*Requirement*
Each line in the records below, from the one that contains "The target was a" to the one that contains "structure tokens, strides", should be reproduced exactly, the first and last included.

Stored data entries:
****************************************
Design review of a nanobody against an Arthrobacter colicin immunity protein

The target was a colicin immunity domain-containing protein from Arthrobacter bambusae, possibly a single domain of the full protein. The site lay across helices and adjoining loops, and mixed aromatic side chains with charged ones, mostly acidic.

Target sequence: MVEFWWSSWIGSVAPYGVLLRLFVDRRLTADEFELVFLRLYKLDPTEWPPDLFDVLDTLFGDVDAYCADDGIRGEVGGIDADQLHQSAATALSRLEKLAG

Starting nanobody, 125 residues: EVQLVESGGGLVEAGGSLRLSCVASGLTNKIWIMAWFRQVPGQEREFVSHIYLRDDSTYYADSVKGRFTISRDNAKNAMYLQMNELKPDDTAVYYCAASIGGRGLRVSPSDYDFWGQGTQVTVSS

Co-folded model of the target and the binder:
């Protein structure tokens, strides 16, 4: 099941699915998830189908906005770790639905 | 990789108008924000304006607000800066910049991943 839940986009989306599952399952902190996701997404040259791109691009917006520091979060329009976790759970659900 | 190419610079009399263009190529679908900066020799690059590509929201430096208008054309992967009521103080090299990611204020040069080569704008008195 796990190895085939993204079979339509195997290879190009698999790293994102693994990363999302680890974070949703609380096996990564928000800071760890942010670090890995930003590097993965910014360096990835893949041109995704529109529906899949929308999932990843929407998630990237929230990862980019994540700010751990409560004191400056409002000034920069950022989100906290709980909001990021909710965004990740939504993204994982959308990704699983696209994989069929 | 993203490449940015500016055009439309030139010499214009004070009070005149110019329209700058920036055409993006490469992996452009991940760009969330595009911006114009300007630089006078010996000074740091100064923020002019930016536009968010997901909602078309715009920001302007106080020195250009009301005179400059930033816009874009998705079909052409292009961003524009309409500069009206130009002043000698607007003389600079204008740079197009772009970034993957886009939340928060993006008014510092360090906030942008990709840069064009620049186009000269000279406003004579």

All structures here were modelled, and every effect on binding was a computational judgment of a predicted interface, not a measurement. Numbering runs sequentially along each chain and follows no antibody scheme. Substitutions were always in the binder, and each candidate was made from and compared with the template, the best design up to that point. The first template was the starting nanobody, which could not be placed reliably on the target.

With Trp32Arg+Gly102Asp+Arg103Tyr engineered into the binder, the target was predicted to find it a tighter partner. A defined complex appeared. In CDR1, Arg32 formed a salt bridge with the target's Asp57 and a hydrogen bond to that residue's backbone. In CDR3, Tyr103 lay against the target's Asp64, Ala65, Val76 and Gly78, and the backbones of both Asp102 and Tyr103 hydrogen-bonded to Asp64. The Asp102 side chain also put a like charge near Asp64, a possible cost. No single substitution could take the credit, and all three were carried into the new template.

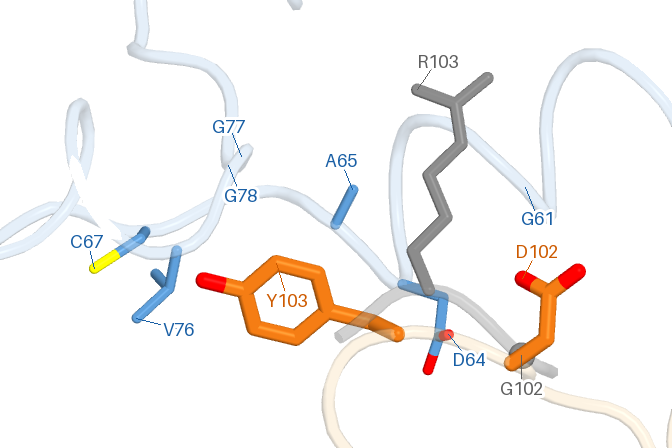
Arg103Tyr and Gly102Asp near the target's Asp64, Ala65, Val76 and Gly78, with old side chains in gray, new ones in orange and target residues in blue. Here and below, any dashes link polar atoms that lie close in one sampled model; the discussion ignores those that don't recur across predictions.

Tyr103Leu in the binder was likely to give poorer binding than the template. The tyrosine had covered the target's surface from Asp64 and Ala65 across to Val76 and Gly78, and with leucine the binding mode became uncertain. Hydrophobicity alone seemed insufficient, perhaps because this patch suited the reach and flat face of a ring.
****************************************
*Response for this exercise*
The target was a colicin immunity domain-containing protein from Arthrobacter bambusae, possibly a single domain of the full protein. The site lay across helices and adjoining loops, and mixed aromatic side chains with charged ones, mostly acidic.

Target sequence: MVEFWWSSWIGSVAPYGVLLRLFVDRRLTADEFELVFLRLYKLDPTEWPPDLFDVLDTLFGDVDAYCADDGIRGEVGGIDADQLHQSAATALSRLEKLAG

Starting nanobody, 125 residues: EVQLVESGGGLVEAGGSLRLSCVASGLTNKIWIMAWFRQVPGQEREFVSHIYLRDDSTYYADSVKGRFTISRDNAKNAMYLQMNELKPDDTAVYYCAASIGGRGLRVSPSDYDFWGQGTQVTVSS

Co-folded model of the target and the binder:
């Protein structure tokens, strides 16, 4: 099941699915998830189908906005770790639905 | 990789108008924000304006607000800066910049991943 839940986009989306599952399952902190996701997404040259791109691009917006520091979060329009976790759970659900 | 190419610079009399263009190529679908900066020799690059590509929201430096208008054309992967009521103080090299990611204020040069080569704008008195 796990190895085939993204079979339509195997290879190009698999790293994102693994990363999302680890974070949703609380096996990564928000800071760890942010670090890995930003590097993965910014360096990835893949041109995704529109529906899949929308999932990843929407998630990237929230990862980019994540700010751990409560004191400056409002000034920069950022989100906290709980909001990021909710965004990740939504993204994982959308990704699983696209994989069929 | 993203490449940015500016055009439309030139010499214009004070009070005149110019329209700058920036055409993006490469992996452009991940760009969330595009911006114009300007630089006078010996000074740091100064923020002019930016536009968010997901909602078309715009920001302007106080020195250009009301005179400059930033816009874009998705079909052409292009961003524009309409500069009206130009002043000698607007003389600079204008740079197009772009970034993957886009939340928060993006008014510092360090906030942008990709840069064009620049186009000269000279406003004579």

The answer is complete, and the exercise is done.